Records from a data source
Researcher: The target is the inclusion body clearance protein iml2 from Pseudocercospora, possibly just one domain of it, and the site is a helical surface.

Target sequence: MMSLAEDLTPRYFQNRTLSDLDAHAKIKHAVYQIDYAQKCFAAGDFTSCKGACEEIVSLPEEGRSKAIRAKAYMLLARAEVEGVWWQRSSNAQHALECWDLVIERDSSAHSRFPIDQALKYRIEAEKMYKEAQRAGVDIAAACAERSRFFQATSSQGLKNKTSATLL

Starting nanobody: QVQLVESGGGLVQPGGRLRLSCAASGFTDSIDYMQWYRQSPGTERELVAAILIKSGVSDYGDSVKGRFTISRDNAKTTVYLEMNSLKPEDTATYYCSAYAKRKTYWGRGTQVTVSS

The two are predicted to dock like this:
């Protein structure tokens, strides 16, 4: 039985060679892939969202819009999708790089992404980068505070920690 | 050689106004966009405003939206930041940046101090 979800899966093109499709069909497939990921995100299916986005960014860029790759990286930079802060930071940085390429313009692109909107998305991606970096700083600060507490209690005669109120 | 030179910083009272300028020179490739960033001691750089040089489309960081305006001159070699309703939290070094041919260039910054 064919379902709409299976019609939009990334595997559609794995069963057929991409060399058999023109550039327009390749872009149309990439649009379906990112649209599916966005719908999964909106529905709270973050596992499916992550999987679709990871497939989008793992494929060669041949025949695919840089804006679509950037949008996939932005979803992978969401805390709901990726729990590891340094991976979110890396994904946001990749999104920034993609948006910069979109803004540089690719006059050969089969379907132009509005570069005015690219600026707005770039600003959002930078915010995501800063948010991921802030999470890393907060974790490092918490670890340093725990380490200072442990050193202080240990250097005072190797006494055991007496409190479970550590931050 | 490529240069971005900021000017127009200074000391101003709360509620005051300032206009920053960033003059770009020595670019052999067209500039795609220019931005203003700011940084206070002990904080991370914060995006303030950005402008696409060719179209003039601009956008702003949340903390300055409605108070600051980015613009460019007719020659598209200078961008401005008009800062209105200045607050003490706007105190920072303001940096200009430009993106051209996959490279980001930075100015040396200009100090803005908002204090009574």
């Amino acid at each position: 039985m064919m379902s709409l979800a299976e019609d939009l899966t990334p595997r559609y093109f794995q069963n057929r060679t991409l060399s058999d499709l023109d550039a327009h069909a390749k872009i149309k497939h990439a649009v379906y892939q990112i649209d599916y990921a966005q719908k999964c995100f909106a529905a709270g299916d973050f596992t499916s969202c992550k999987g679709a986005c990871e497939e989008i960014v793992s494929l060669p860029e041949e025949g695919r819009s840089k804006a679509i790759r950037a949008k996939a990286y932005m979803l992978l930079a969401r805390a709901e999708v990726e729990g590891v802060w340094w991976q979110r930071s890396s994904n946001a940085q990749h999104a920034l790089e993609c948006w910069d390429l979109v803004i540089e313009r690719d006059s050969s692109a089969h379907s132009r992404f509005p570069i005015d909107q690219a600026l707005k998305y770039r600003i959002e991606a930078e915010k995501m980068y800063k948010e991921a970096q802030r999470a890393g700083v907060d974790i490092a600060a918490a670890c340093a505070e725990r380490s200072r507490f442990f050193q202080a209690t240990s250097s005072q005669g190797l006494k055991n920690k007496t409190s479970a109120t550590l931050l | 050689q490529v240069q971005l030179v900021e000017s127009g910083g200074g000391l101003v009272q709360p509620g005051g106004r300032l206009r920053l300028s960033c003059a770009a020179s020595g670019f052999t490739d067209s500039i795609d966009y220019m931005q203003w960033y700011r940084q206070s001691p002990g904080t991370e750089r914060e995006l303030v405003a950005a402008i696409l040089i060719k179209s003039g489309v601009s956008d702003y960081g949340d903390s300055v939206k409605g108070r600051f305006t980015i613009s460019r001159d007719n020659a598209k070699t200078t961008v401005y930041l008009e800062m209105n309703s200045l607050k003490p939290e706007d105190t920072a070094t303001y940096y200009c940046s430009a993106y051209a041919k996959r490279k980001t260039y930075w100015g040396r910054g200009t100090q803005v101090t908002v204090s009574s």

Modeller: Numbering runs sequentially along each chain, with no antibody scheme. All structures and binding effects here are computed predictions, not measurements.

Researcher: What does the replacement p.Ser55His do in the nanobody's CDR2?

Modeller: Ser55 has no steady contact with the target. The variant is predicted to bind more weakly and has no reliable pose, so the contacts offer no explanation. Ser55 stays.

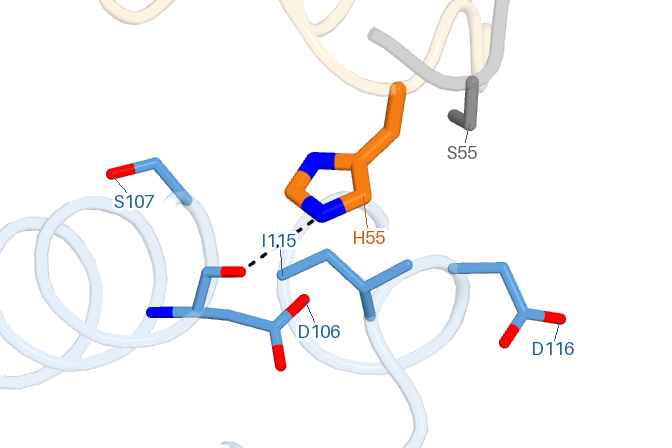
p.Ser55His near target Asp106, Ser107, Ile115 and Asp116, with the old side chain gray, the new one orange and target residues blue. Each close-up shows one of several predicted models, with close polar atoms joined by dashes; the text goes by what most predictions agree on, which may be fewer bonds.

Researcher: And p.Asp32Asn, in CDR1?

* What the exercise asks: The records above should be printed exactly, please, from the first line through the line containing "The two are", with both ends kept and nothing past it.

* Solution to this task:
Researcher: The target is the inclusion body clearance protein iml2 from Pseudocercospora, possibly just one domain of it, and the site is a helical surface.

Target sequence: MMSLAEDLTPRYFQNRTLSDLDAHAKIKHAVYQIDYAQKCFAAGDFTSCKGACEEIVSLPEEGRSKAIRAKAYMLLARAEVEGVWWQRSSNAQHALECWDLVIERDSSAHSRFPIDQALKYRIEAEKMYKEAQRAGVDIAAACAERSRFFQATSSQGLKNKTSATLL

Starting nanobody: QVQLVESGGGLVQPGGRLRLSCAASGFTDSIDYMQWYRQSPGTERELVAAILIKSGVSDYGDSVKGRFTISRDNAKTTVYLEMNSLKPEDTATYYCSAYAKRKTYWGRGTQVTVSS

The two are predicted to dock like this:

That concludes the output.